Let’s look at this systematically. Which typical challenge in knowledge management can be met with the help of KGs – and how?
- Keeping people motivated to share data and information – Provide controlled vocabularies so that people can trust that their sharing activities will be successful.
- Keeping shared information up to date and accurate – The continuous content analysis as part of the ongoing work on the knowledge graphs serves as a mechanism to keep both the metadata and the shared information up to date.
- Interpreting data and information effectively – KGs help that information derived by one person or group will be mapped or standardised in order to be meaningful to someone else in the organisation.
- Ensuring relevancy, making it easy for people to find what they are looking for – The algorithms for information retrieval focus mainly on relevancy scoring models. Knowledge graphs enable semantic content classification and context-driven searches, making a more accurate calculation of relevancy possible.
With the help of knowledge graphs, more active users benefit from more precise and relevant recommendations from the system.
- Rewarding active users – Instead of simply rewarding more active users with stars or thumbs-ups, they are rewarded directly with the help of knowledge graphs: more active users benefit from more precise and relevant recommendations from the system, since knowledge and interest profiles can be continuously updated and expanded with the help of semantic technologies.
- Facilitating collaboration among team members and different teams – Semantic matchmaking on the basis of graphs helps to network people according to their knowledge profiles.

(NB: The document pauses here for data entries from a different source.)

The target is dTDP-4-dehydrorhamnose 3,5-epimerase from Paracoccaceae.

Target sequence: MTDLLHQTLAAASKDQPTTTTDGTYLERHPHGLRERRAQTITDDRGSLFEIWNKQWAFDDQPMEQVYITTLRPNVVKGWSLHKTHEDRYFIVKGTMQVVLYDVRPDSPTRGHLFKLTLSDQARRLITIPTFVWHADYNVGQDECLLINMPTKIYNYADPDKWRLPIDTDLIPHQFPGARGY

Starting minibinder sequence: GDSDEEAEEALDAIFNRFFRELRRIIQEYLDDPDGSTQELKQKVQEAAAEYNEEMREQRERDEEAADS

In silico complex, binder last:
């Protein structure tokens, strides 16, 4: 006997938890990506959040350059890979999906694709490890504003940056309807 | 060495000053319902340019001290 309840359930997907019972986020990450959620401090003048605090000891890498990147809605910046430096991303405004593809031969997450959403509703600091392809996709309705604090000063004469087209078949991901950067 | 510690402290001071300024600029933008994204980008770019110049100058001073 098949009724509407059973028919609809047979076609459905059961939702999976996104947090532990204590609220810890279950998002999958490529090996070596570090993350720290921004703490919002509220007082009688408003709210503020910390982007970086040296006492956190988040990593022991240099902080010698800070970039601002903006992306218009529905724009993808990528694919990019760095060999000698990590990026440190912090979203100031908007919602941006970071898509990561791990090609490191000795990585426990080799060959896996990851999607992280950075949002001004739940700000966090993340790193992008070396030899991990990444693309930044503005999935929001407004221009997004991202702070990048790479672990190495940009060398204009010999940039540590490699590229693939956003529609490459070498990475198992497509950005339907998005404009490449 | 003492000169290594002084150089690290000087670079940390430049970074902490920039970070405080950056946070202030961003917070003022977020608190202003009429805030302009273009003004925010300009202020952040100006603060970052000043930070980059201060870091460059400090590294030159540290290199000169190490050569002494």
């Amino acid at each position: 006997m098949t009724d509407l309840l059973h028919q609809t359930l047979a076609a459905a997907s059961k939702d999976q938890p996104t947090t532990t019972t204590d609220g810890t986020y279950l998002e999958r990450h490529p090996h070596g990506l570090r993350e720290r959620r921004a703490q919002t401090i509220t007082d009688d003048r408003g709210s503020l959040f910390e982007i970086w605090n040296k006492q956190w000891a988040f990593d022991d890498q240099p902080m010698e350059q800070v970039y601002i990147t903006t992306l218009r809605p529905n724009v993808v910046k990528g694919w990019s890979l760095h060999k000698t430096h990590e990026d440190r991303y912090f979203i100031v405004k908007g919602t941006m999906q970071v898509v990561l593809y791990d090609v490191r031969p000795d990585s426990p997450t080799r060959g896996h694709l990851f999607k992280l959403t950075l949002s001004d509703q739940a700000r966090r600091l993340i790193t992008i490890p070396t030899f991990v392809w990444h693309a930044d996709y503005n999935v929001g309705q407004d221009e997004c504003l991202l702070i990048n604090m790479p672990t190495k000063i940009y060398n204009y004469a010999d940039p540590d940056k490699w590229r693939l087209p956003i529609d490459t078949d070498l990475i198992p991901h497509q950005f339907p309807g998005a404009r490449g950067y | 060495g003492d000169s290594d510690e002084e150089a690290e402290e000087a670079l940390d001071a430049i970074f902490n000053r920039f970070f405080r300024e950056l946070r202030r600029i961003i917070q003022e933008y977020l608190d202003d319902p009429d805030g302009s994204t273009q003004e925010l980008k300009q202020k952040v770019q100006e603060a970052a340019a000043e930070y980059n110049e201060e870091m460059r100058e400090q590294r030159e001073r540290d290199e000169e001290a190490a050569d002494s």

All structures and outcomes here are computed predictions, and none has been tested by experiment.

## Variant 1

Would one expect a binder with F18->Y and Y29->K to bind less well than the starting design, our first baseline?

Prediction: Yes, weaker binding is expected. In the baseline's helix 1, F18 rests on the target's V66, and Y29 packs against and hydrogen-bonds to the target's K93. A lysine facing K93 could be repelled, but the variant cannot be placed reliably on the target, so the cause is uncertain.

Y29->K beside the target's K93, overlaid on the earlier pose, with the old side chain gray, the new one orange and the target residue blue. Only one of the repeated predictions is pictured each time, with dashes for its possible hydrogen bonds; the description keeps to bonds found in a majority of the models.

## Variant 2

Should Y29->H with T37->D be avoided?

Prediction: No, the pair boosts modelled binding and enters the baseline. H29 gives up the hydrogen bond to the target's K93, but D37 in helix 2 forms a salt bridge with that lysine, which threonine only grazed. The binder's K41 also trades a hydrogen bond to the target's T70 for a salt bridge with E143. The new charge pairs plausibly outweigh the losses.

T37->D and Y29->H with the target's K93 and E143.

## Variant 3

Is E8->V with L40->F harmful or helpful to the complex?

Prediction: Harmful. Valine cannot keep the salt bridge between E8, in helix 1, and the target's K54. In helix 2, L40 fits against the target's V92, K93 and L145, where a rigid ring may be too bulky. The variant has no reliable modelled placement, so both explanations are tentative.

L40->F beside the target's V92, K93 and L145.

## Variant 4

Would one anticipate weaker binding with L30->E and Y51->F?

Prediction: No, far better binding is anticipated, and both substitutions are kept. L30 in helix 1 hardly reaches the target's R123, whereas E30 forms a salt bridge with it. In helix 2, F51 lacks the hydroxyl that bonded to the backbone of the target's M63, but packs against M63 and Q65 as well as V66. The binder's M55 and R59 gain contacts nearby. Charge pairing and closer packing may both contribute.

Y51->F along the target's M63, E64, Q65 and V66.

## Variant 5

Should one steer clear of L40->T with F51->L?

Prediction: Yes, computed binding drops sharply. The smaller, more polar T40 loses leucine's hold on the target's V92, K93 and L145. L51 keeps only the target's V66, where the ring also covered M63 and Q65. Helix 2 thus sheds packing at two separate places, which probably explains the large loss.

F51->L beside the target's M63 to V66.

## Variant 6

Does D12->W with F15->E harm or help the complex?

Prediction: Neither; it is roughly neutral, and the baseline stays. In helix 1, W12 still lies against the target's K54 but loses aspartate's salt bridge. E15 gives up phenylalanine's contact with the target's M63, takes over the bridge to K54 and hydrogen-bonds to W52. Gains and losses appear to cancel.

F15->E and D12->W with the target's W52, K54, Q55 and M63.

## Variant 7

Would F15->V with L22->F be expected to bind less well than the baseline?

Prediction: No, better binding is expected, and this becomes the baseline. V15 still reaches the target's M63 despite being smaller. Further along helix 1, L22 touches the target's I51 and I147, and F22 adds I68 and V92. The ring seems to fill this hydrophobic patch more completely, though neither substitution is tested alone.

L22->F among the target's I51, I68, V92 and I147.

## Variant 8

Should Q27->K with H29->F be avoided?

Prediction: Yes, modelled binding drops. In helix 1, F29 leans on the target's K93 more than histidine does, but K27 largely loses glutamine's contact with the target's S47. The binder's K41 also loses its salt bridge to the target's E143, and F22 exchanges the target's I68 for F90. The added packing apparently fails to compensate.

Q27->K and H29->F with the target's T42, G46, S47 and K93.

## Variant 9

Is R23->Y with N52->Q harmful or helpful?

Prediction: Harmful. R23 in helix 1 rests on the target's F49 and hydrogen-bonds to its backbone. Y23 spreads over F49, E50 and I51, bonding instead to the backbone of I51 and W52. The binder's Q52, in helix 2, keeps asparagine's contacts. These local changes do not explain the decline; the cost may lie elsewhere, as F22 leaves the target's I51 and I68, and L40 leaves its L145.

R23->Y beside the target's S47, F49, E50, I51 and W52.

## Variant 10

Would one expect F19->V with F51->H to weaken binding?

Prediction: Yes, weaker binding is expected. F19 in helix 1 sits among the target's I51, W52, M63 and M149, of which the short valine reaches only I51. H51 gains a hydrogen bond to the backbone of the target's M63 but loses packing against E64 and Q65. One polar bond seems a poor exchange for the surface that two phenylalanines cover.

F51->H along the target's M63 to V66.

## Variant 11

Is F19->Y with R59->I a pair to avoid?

- Providing more user-friendly IT-Systems – KGs are changing the way business users and developers can view data. It is no longer the database engineers’ regime that determines how applications are developed, but rather how we as end users think about and interpret data. Therefore, KGs are not only a good basis for visualising knowledge, but also an effective way to organise data and make it available as an interface to developers and users along the actual business logic.
- Facilitating individual learning paths – Based on personal skills, competencies, interests and learning styles, there are many ways through a curriculum to achieve individual learning goals or next career steps. With a knowledge graph, learning systems are equipped with recommendation systems that can help people identify individual learning paths that fit into complex learning goal systems where individual and organisational interests are linked.
- Not-invented-here-syndrome: Overcoming the phenomenon of generating resistance within an organisation against externally developed knowledge requires a stronger focus on the principle of ‘inclusion’. Ongoing work on knowledge graphs can be organised in such a way that they are perceived as highly collaborative activities, and thus KGs will be widely accepted as central knowledge hubs.
It is clear that knowledge graphs will not replace a comprehensive knowledge management program but they should be embedded as an integral part of such a program. Ultimately, every department and every person involved in a KM program should be included in the process of designing, building and shaping an enterprise knowledge graph, which then not only links data but also brings people and their knowledge together.
Will knowledge graphs ultimately make us even wiser?
Coming back to the DIKW pyramid: knowledge graphs have great potential to finally link the more technically oriented layers of data and information with the human-centric knowledge management topic of knowledge. I am afraid that wisdom has to emerge elsewhere, and the missing link to knowledge has not yet been found.
This post first appeared on Andreas Blumauer’s LinkedIn and is reproduced here with his kind permission. Some contextual links added by Firehead.